— WHAT IS EXPECTED —
For the records below, give the number of lines that include the string "orange". Nothing else belongs in the answer.

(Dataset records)
▼
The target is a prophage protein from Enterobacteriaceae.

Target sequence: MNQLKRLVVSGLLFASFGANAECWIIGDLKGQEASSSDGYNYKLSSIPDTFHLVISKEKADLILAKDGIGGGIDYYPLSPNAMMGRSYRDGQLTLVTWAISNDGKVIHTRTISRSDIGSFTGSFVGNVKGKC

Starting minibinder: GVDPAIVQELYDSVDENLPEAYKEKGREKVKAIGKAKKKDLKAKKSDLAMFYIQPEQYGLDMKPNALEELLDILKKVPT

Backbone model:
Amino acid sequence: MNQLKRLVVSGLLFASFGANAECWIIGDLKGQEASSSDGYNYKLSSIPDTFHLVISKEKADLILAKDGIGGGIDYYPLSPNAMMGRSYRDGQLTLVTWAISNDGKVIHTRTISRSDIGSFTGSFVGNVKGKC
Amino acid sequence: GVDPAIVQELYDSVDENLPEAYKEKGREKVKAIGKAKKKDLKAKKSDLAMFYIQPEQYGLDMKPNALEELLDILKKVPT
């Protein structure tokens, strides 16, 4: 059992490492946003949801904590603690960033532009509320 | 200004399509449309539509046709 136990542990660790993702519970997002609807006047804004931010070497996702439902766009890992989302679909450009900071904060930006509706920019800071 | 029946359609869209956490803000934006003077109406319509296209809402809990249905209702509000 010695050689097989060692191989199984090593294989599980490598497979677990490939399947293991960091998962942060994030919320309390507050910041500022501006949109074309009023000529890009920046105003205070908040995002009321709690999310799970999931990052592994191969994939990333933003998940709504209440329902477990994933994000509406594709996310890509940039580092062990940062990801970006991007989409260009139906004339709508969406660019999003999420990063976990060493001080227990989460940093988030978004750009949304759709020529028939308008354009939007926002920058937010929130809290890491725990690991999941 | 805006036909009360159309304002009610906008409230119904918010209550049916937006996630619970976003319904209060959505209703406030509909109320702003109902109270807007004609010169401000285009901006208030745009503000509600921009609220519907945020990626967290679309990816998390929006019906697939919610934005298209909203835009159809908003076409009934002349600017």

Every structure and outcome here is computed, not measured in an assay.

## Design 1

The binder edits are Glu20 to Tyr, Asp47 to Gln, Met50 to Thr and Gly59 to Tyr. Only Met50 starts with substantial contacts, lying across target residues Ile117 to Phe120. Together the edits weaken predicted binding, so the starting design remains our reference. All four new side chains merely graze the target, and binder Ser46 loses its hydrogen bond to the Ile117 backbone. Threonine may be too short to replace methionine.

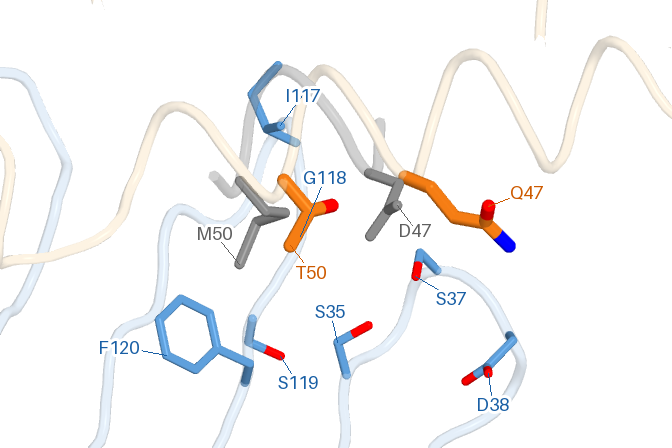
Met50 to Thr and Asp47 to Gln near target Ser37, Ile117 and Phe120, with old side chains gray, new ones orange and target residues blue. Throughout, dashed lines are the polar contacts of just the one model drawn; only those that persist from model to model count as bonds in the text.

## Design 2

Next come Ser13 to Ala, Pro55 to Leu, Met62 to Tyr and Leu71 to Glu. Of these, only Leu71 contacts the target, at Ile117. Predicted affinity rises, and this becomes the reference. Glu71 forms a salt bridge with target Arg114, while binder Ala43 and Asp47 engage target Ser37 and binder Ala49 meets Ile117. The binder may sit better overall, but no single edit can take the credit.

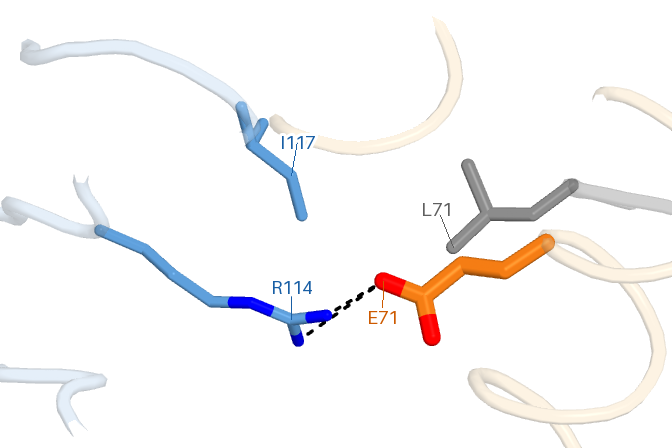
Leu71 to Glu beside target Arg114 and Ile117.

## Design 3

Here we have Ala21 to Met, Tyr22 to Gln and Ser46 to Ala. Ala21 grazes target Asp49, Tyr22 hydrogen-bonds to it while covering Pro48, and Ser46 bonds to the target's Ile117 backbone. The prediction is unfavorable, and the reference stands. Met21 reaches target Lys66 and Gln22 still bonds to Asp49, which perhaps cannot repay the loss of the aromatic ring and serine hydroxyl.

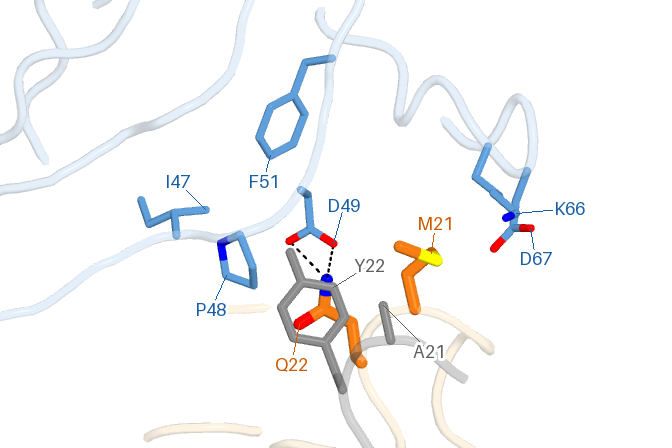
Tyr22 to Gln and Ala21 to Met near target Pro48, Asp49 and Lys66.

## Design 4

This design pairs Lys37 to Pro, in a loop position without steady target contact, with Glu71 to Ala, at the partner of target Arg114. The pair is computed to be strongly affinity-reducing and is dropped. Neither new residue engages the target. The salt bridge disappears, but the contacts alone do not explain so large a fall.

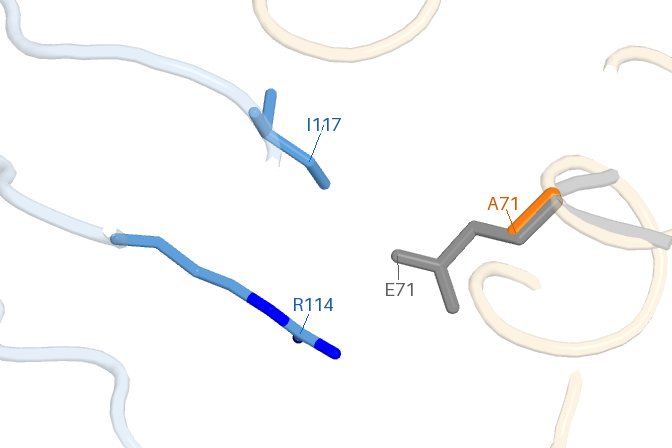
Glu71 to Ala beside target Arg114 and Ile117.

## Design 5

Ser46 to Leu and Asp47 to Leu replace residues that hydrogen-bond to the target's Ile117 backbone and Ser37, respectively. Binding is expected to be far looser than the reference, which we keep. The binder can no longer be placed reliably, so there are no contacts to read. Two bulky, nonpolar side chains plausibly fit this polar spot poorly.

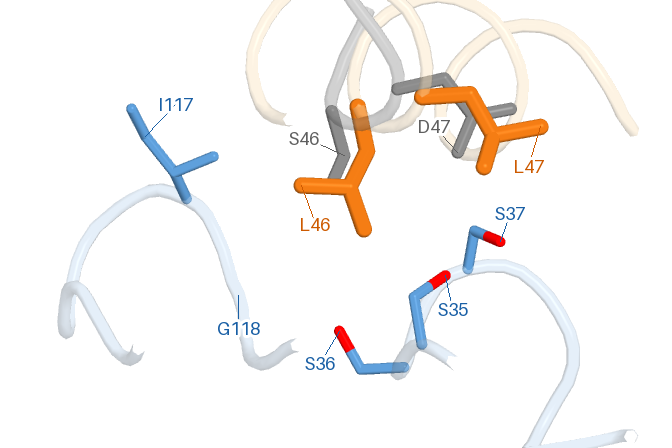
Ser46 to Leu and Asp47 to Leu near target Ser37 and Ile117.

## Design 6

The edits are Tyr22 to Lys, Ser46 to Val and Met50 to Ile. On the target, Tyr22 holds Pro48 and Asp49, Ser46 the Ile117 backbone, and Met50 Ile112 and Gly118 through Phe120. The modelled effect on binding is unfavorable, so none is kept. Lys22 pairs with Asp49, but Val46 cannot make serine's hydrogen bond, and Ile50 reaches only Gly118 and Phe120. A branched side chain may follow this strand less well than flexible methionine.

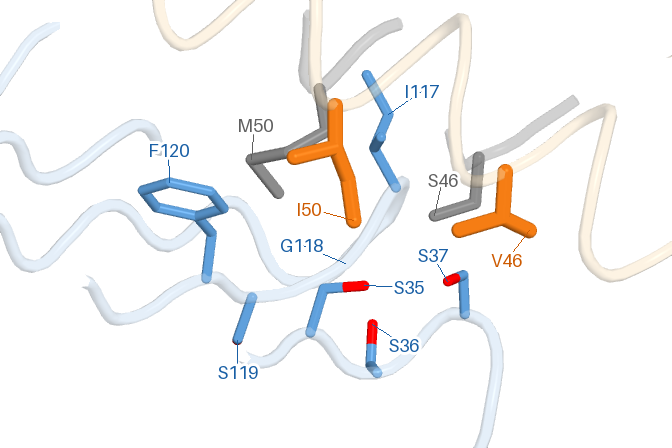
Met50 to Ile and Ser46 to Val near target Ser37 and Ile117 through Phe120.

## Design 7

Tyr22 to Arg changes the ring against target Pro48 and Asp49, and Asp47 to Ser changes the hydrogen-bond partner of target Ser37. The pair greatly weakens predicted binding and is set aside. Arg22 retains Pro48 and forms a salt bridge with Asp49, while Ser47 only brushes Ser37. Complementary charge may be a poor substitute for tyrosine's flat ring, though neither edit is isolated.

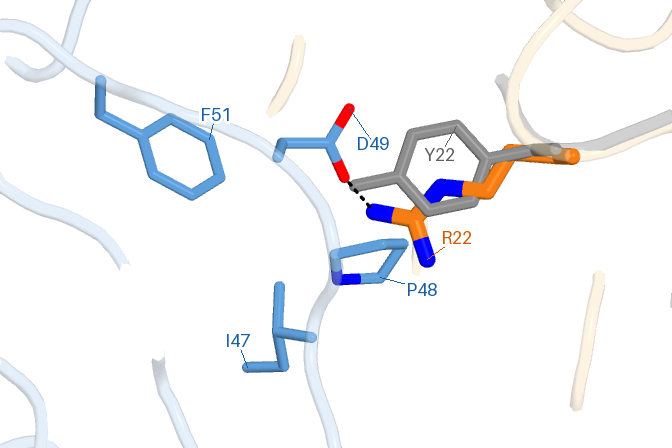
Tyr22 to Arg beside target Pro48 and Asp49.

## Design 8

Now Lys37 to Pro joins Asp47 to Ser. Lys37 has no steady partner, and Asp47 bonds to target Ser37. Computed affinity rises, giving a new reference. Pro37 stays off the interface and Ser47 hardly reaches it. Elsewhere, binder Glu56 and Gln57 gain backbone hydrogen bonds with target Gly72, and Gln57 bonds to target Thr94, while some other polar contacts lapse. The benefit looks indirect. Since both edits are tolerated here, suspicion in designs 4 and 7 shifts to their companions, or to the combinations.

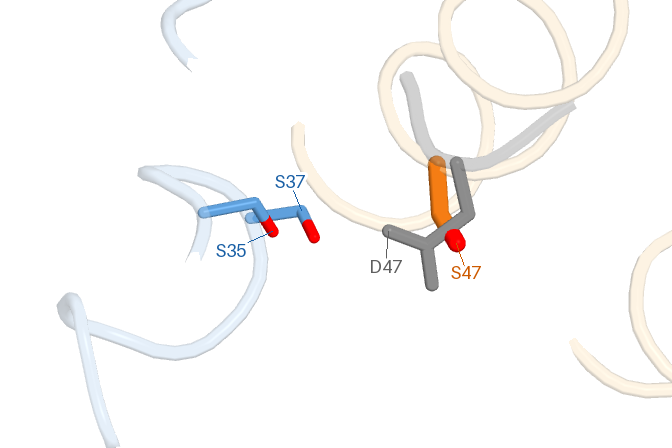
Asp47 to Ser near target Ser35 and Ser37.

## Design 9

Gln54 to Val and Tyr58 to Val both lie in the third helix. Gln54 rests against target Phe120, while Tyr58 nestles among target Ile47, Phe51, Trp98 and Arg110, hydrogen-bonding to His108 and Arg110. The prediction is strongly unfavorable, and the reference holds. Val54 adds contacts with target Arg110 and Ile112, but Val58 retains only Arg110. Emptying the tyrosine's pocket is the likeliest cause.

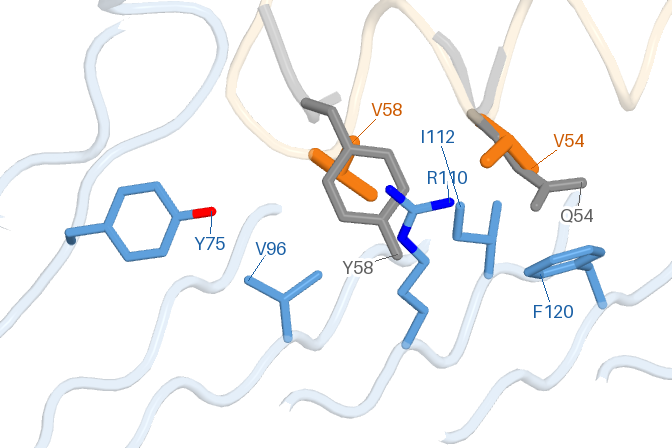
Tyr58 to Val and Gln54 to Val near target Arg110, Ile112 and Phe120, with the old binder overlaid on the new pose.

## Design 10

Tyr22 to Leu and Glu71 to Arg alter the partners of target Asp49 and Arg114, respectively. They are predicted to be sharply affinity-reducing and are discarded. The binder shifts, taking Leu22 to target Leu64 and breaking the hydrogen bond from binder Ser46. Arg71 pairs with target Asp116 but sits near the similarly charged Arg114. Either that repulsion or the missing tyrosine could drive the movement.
▲
▼
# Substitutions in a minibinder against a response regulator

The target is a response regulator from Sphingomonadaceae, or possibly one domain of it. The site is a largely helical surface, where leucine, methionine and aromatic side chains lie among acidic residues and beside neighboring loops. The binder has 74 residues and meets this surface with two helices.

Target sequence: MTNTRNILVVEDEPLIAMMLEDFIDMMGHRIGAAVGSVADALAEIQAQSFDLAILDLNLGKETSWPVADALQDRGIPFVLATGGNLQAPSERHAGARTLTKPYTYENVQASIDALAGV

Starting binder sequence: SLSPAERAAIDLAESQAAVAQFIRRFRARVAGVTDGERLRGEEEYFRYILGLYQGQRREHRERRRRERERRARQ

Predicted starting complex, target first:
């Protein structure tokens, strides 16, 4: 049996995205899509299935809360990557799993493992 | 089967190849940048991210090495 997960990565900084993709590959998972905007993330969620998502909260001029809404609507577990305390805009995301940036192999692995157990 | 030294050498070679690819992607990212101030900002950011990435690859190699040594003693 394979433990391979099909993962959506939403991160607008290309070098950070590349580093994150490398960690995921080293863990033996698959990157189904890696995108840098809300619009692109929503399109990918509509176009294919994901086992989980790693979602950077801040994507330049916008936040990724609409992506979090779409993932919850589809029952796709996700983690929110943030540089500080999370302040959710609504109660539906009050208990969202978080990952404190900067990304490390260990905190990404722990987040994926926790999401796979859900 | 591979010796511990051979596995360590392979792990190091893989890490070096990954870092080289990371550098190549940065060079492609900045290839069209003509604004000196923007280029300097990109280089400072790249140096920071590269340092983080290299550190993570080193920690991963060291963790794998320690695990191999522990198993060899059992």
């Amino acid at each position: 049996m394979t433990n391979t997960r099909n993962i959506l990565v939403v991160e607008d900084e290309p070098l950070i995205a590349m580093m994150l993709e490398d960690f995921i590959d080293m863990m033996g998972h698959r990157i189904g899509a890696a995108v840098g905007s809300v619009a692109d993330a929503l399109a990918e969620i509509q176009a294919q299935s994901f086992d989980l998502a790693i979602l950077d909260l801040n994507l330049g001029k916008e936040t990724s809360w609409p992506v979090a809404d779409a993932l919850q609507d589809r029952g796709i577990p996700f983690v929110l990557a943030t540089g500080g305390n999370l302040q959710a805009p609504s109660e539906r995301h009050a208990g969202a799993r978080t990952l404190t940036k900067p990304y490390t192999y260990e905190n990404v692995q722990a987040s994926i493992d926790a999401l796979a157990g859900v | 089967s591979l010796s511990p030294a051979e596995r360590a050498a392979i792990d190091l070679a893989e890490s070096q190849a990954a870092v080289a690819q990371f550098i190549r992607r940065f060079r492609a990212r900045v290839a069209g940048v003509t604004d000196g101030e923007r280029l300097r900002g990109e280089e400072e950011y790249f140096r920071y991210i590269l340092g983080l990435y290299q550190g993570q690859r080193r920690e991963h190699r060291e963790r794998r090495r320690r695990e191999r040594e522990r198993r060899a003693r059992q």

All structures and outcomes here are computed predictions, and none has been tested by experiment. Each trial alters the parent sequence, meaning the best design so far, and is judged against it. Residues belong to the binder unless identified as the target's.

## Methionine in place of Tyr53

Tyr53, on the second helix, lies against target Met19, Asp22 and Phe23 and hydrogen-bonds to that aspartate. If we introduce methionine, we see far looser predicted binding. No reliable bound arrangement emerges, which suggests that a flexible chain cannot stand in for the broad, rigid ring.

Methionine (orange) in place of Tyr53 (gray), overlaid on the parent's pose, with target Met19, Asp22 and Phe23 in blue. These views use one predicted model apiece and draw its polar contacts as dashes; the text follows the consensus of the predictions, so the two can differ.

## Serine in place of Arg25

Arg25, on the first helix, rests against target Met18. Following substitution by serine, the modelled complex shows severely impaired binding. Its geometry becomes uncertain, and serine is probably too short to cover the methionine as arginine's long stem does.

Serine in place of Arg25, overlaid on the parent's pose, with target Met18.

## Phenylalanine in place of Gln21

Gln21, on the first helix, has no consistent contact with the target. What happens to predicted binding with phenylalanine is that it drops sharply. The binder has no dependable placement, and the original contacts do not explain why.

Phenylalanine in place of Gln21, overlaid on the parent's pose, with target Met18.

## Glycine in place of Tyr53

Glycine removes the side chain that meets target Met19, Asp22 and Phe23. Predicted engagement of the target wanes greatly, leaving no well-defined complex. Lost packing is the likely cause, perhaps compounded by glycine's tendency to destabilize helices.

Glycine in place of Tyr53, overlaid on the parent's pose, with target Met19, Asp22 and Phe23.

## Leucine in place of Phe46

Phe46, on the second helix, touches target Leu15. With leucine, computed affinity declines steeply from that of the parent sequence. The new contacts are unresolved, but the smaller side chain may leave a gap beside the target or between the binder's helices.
▲
— TASK RESPONSE —
2